##### Excerpted records #####

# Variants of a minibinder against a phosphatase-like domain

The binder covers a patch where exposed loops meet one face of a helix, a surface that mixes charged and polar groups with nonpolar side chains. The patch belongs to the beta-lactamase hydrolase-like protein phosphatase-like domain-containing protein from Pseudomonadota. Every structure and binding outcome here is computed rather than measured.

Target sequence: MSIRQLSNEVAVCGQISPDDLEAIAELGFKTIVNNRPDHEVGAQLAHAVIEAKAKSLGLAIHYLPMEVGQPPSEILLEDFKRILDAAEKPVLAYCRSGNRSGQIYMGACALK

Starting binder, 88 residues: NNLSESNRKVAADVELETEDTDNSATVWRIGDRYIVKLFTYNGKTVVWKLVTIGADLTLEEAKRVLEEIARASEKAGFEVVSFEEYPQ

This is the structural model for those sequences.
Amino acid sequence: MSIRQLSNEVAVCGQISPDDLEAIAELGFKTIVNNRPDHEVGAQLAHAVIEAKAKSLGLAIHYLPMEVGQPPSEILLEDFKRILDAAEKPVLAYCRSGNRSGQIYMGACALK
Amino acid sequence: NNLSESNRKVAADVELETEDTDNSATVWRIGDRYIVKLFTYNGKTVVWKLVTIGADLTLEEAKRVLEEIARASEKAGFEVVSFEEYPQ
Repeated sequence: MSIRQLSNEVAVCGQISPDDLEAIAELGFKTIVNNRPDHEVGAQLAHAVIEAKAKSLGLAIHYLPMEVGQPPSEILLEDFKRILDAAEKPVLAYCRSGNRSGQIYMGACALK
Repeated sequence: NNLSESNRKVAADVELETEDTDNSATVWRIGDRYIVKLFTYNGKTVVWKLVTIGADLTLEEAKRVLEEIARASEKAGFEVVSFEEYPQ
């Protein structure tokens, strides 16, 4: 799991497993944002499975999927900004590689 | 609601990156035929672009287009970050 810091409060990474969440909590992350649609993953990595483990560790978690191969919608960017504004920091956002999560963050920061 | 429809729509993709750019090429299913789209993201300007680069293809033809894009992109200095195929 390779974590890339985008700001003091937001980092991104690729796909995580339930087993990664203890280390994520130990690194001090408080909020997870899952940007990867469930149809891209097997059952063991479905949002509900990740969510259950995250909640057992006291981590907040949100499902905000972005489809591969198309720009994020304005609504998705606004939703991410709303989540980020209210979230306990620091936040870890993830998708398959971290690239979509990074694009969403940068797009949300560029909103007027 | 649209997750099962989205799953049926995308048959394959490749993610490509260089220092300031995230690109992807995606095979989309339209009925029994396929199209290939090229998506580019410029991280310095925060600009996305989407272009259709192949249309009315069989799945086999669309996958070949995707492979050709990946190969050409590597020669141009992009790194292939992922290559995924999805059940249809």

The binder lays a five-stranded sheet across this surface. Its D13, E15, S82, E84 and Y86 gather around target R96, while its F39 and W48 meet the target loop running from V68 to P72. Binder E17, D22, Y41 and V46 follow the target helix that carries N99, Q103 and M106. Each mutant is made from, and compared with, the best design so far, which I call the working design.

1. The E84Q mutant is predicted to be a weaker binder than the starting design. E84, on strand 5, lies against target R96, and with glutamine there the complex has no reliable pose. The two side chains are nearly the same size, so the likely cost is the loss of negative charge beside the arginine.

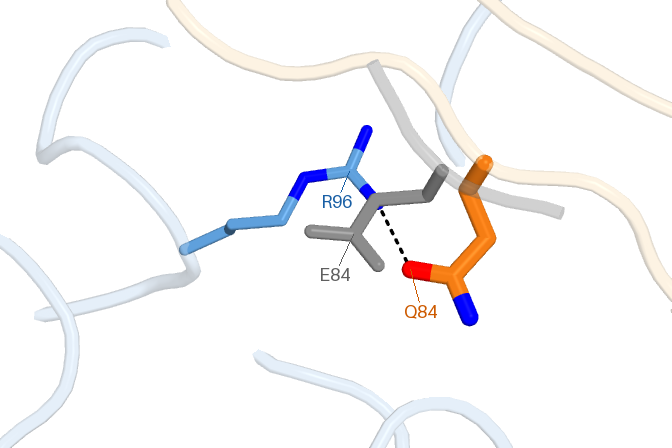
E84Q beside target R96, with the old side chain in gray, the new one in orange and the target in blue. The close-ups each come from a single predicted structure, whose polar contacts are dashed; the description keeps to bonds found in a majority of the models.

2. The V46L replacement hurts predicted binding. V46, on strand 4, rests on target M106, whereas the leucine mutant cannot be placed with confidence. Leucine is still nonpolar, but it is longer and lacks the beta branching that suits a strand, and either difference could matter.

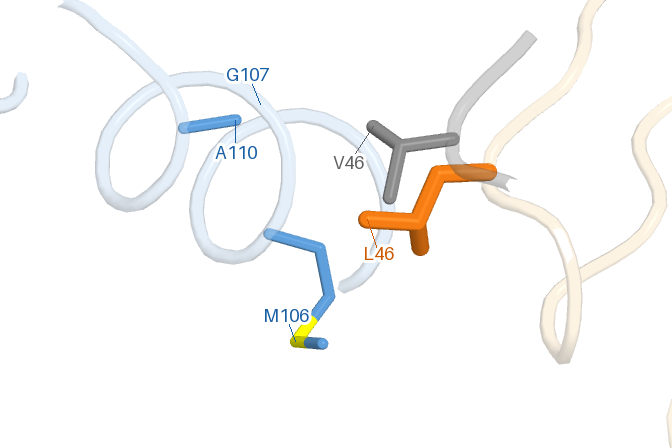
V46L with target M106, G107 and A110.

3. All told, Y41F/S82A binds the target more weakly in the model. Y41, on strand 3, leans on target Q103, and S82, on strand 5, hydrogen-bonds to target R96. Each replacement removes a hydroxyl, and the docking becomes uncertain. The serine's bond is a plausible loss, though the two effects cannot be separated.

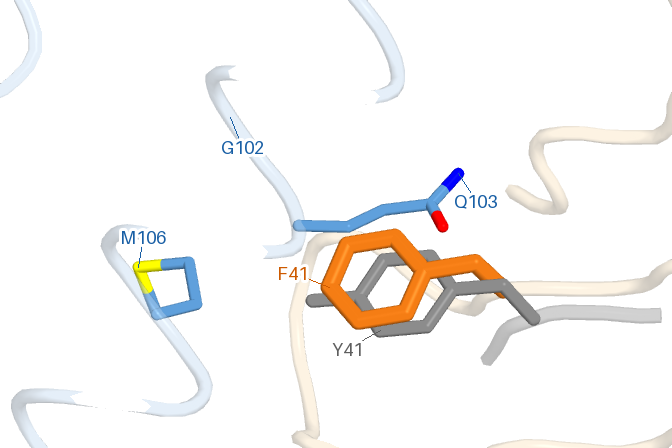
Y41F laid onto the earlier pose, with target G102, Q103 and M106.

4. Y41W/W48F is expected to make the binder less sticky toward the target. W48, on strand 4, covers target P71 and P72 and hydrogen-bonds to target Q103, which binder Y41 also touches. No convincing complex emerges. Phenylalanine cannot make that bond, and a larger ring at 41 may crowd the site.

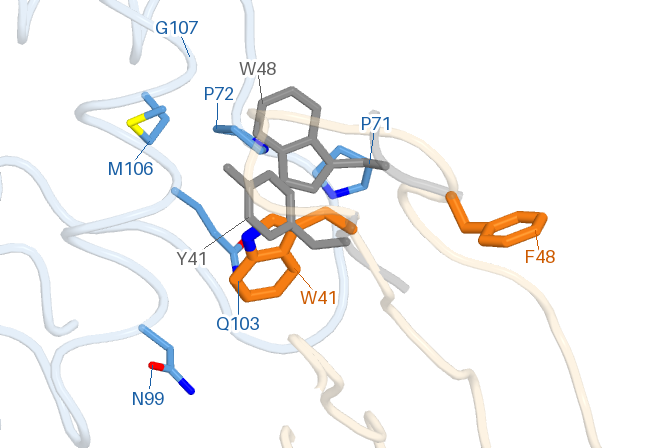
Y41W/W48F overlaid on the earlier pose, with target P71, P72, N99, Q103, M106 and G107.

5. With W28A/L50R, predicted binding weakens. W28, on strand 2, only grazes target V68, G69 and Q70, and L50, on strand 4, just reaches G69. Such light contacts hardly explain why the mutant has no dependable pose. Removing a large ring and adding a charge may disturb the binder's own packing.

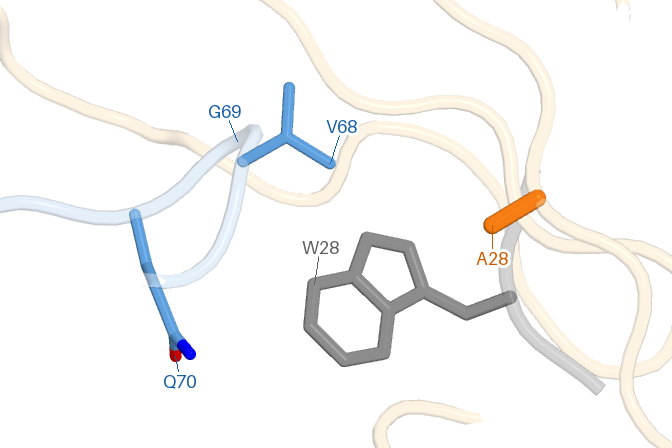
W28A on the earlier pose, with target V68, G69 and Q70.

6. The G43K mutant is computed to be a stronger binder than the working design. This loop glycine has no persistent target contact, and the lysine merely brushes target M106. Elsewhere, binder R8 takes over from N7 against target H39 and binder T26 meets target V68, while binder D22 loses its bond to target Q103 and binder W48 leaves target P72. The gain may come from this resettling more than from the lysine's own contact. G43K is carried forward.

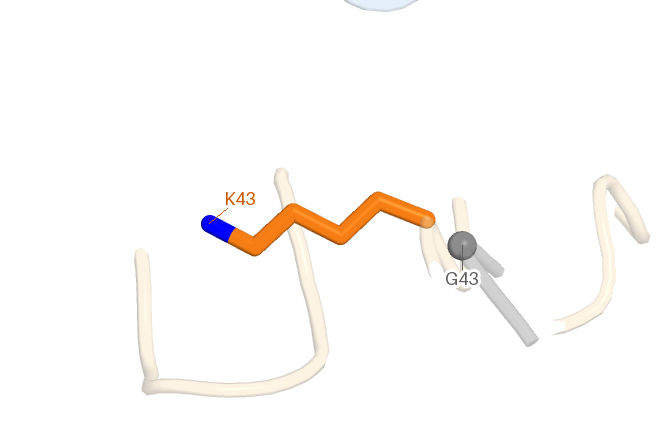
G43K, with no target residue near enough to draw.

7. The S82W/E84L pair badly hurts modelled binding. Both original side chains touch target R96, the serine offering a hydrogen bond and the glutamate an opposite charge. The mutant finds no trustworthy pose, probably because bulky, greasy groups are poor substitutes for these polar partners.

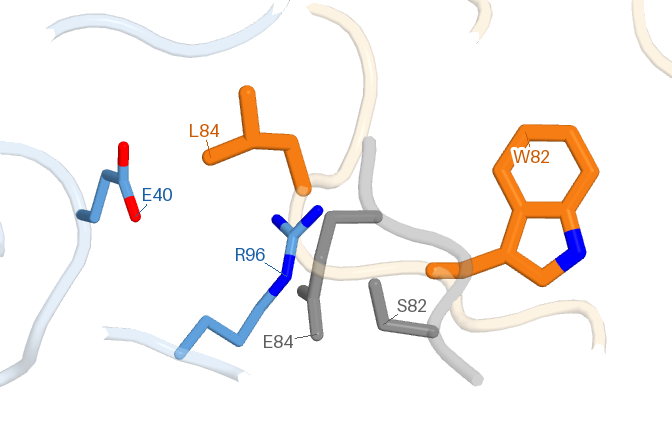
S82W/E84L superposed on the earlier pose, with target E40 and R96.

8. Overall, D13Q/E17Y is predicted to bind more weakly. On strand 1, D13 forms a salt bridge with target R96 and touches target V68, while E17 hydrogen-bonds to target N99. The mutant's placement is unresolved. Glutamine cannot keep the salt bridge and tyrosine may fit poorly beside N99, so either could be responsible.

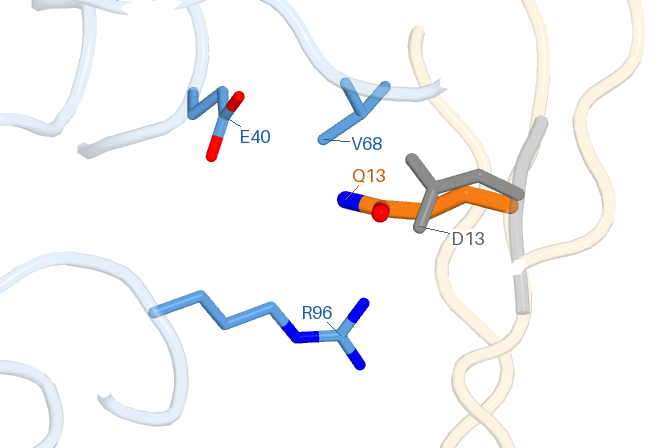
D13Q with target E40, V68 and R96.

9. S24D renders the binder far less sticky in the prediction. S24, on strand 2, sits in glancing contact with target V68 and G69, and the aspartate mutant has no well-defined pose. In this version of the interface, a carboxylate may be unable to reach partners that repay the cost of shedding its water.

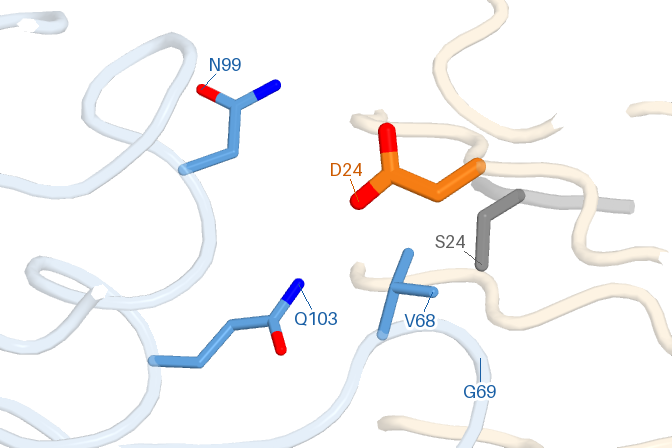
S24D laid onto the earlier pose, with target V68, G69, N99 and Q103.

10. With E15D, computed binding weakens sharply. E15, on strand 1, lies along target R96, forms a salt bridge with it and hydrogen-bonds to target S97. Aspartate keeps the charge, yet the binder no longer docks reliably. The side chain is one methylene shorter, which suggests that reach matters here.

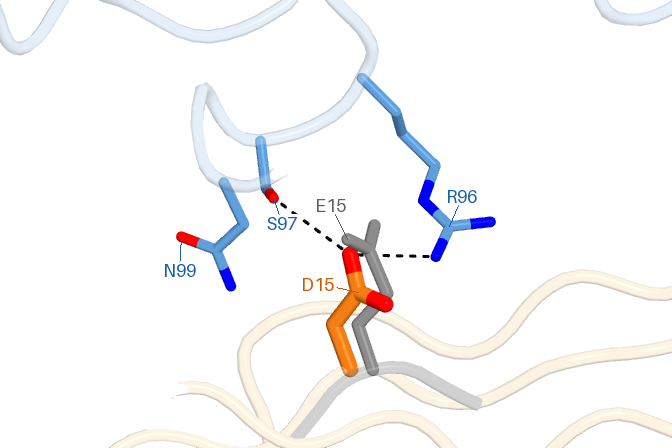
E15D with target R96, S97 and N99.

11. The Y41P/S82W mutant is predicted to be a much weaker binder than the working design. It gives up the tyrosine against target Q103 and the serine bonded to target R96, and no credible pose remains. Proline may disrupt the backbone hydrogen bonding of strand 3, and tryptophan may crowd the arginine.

#####

» Your task: Everything from the line above that contains "S82W/E84L superposed on" down to the line that contains "D13Q with target E40, V68 and R96." must be reproduced exactly, both ends included. Omit the pictures.

» Result:
S82W/E84L superposed on the earlier pose, with target E40 and R96.

8. Overall, D13Q/E17Y is predicted to bind more weakly. On strand 1, D13 forms a salt bridge with target R96 and touches target V68, while E17 hydrogen-bonds to target N99. The mutant's placement is unresolved. Glutamine cannot keep the salt bridge and tyrosine may fit poorly beside N99, so either could be responsible.

D13Q with target E40, V68 and R96.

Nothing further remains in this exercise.